Artificial intelligence was able to accurately detect severe cases of retinopathy of prematurity (ROP) in a real-world population of preterm infants, according to a new study published recently in JAMA Ophthalmology.

Retinopathy of prematurity is a leading cause of blindness in children. Children born before 30 weeks of pregnancy or who weigh less than 3 pounds are at the greatest risk. In these babies, the blood vessels of the retinal may stop developing normally, and abnormal blood vessels develop. Infants with retinopathy of prematurity may develop other conditions as they get older, including retinal detachment, nearsightedness, cross eyes and lazy eye, according to the National Eye Institute.

About 14,000 preterm infants in the United States develop retinopathy of prematurity, and between 1,100 and 1,500 develop severe disease.

Michael Chiang, M.D.

Michael Chiang, M.D.

Michael Chiang, M.D., and his colleagues developed the i-ROP Deep Learning system while he was with Oregon Health & Science University School of Medicine. The system, developed in collaboration with Massachusetts General Hospital, uses an AI algorithm to identify blood vessel anomalies in retinal images. Chiang is now director of the National Eye Institute of the National Institutes of Health.

Previously, Chiang and his colleagues had shown that their AI technology could accurately diagnosis retinopathy of prematurity in a controlled experiment. This new study demonstrates that the AI screening for ROP is effective in a real-world population. The technology was able to correctly identify the condition on its own without ophthalmologist support.

The AI model was trained using retinal images that were collected from January 2012 to July 2020 of infants who had been screened retinopathy of prematurity. The images were separated into two groups. One group of 16,334 images was used for training the AI model. The second group was a test dataset with 5,704 images.

The study then assessed infants who were screened for retinopathy of prematurity in the United States through the SUNDROP telemedicine program from February 2013 to July 2021, as well as the ROPE-SOS telemedicine program in India from March 2019 to December 2020. Images of the retinas were taken by nurses and had been reviewed by ophthalmologists. The physicians had found that about 1.2% of the babies had severe forms of ROP; about 5.8% had more-than-mild cases. The AI system correctly identified all of the severe cases and accurately detected 80% of the cases with more-than-mild ROP.

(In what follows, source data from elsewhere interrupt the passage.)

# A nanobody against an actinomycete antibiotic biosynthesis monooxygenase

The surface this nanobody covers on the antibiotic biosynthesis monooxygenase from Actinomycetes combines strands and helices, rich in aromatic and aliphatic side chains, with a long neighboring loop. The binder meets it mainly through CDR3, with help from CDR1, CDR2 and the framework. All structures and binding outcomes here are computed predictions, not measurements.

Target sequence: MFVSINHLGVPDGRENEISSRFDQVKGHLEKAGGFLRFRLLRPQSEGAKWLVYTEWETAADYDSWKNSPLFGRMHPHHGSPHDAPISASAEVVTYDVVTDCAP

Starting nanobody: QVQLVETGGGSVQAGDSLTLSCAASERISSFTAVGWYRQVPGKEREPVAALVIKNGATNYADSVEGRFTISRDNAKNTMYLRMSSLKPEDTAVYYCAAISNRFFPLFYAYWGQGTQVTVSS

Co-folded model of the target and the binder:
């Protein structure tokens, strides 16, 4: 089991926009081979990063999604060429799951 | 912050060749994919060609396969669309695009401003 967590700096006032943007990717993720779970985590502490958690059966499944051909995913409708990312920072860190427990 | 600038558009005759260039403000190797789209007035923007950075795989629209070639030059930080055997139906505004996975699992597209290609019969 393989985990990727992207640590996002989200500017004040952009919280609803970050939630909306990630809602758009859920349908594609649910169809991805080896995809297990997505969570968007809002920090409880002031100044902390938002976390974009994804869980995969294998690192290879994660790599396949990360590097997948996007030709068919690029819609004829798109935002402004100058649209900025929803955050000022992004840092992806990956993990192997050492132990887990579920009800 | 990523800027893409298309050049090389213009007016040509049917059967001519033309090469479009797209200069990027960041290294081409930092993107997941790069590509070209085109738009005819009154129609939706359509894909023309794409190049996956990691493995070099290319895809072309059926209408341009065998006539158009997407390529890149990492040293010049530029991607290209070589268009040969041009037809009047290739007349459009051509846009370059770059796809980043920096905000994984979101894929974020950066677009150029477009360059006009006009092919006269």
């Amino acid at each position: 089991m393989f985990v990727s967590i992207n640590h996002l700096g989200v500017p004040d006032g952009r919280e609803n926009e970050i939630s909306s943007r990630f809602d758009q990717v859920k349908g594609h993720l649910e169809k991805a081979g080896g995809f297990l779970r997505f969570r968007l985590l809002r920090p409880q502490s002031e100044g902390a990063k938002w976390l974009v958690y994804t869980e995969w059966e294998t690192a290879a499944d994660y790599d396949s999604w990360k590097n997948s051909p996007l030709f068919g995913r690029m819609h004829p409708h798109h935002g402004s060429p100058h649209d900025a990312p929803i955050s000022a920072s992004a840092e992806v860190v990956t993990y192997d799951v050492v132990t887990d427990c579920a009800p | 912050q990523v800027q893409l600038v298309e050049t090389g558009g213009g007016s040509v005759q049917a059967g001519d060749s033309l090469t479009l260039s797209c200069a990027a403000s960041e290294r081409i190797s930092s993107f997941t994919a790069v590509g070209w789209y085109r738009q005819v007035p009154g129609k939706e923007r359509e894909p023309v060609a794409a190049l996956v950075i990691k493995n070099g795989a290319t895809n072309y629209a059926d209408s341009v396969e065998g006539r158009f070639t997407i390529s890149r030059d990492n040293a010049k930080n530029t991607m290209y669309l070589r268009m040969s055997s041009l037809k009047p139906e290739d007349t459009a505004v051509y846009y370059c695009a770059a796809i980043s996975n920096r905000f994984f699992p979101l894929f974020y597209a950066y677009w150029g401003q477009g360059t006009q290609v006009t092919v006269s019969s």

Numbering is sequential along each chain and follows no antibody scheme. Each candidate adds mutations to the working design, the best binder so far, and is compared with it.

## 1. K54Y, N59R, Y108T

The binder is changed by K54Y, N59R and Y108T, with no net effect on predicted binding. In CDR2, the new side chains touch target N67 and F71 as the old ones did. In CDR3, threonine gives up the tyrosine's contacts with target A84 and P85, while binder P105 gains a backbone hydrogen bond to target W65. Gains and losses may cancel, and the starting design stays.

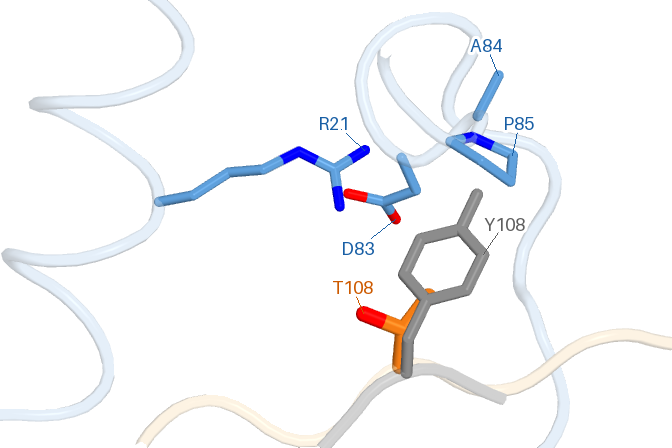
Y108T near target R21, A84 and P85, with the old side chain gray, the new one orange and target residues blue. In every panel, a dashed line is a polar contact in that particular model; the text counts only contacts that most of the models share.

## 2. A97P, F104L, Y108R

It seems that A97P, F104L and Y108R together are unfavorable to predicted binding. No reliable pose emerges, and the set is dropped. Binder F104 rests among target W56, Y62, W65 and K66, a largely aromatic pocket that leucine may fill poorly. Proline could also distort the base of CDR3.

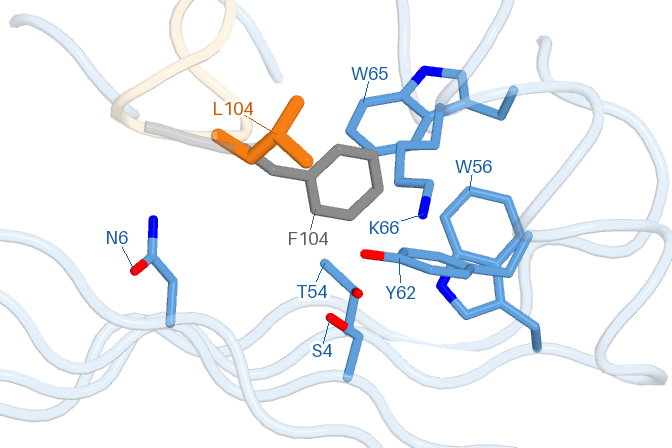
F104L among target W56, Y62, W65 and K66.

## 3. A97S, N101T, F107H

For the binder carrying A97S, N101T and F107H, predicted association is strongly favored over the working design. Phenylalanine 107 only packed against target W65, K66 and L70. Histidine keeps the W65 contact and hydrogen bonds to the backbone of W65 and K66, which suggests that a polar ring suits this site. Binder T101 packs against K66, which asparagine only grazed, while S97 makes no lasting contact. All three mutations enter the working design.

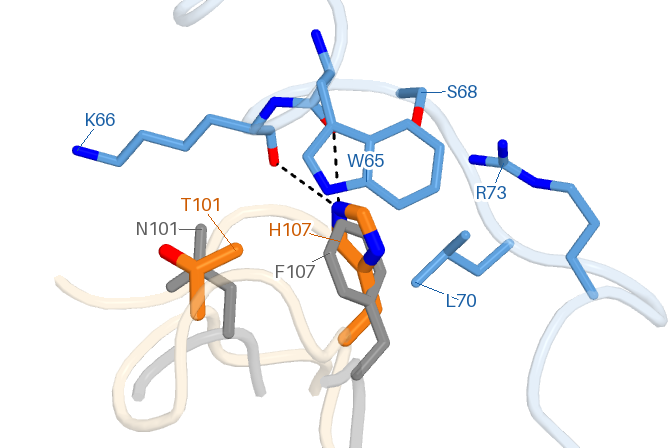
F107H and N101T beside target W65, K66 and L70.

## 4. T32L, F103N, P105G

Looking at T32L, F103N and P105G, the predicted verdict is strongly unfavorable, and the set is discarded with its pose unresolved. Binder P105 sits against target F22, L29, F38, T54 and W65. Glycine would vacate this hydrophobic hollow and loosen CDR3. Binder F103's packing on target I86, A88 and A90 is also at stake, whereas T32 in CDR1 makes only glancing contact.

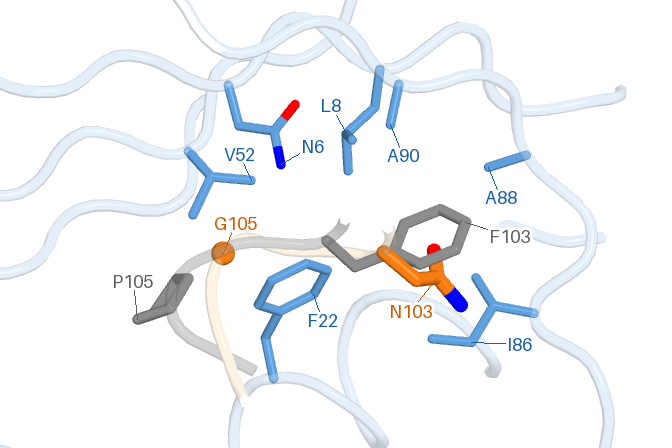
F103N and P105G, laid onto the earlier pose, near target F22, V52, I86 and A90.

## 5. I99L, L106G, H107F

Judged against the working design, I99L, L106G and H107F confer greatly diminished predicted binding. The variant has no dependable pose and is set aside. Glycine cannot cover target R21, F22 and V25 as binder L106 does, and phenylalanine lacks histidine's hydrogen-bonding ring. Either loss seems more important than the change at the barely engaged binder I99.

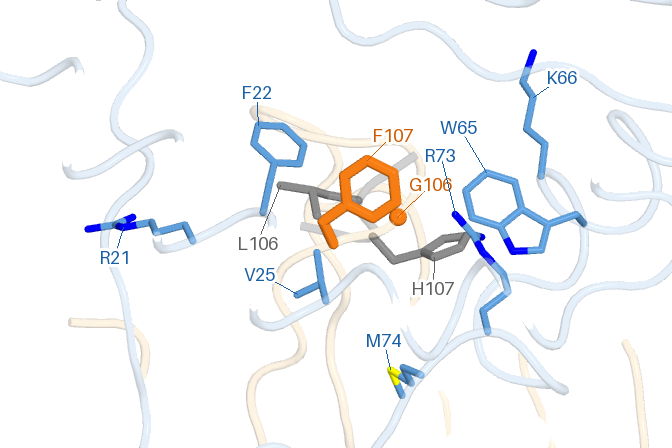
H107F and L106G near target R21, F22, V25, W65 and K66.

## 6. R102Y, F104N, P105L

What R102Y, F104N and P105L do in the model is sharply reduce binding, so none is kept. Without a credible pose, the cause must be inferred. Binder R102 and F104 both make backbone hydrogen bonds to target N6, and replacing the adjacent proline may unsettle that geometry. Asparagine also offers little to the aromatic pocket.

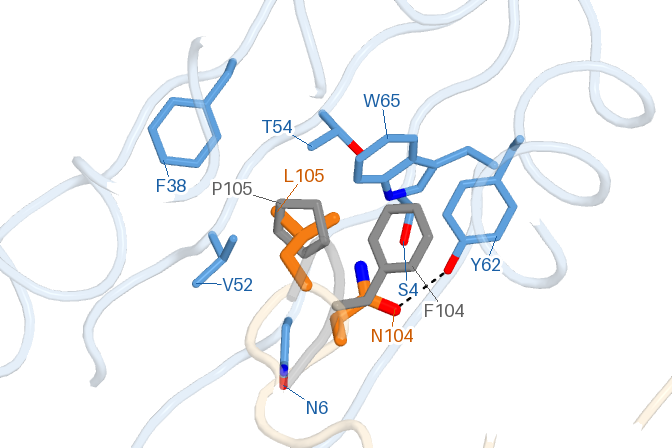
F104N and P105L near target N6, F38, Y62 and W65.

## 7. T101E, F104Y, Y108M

Although researchers are optimistic that AI could one day be used to diagnose infants with ROP, they point out the risk of potentially misdiagnosing those who does have the disease and potentially lead to vision loss.

This research was supported by the National Eye Institute of the National Institutes of Health, the Eunice Kennedy Shriver National Institute of Child Health & Human Development of the National Institutes of Health, Research to Prevent Blindness, Malcolm Marquis Innovation Fund, U.S. Agency for International Development, Seva Foundation and the National Eye Institute’s intramural research program.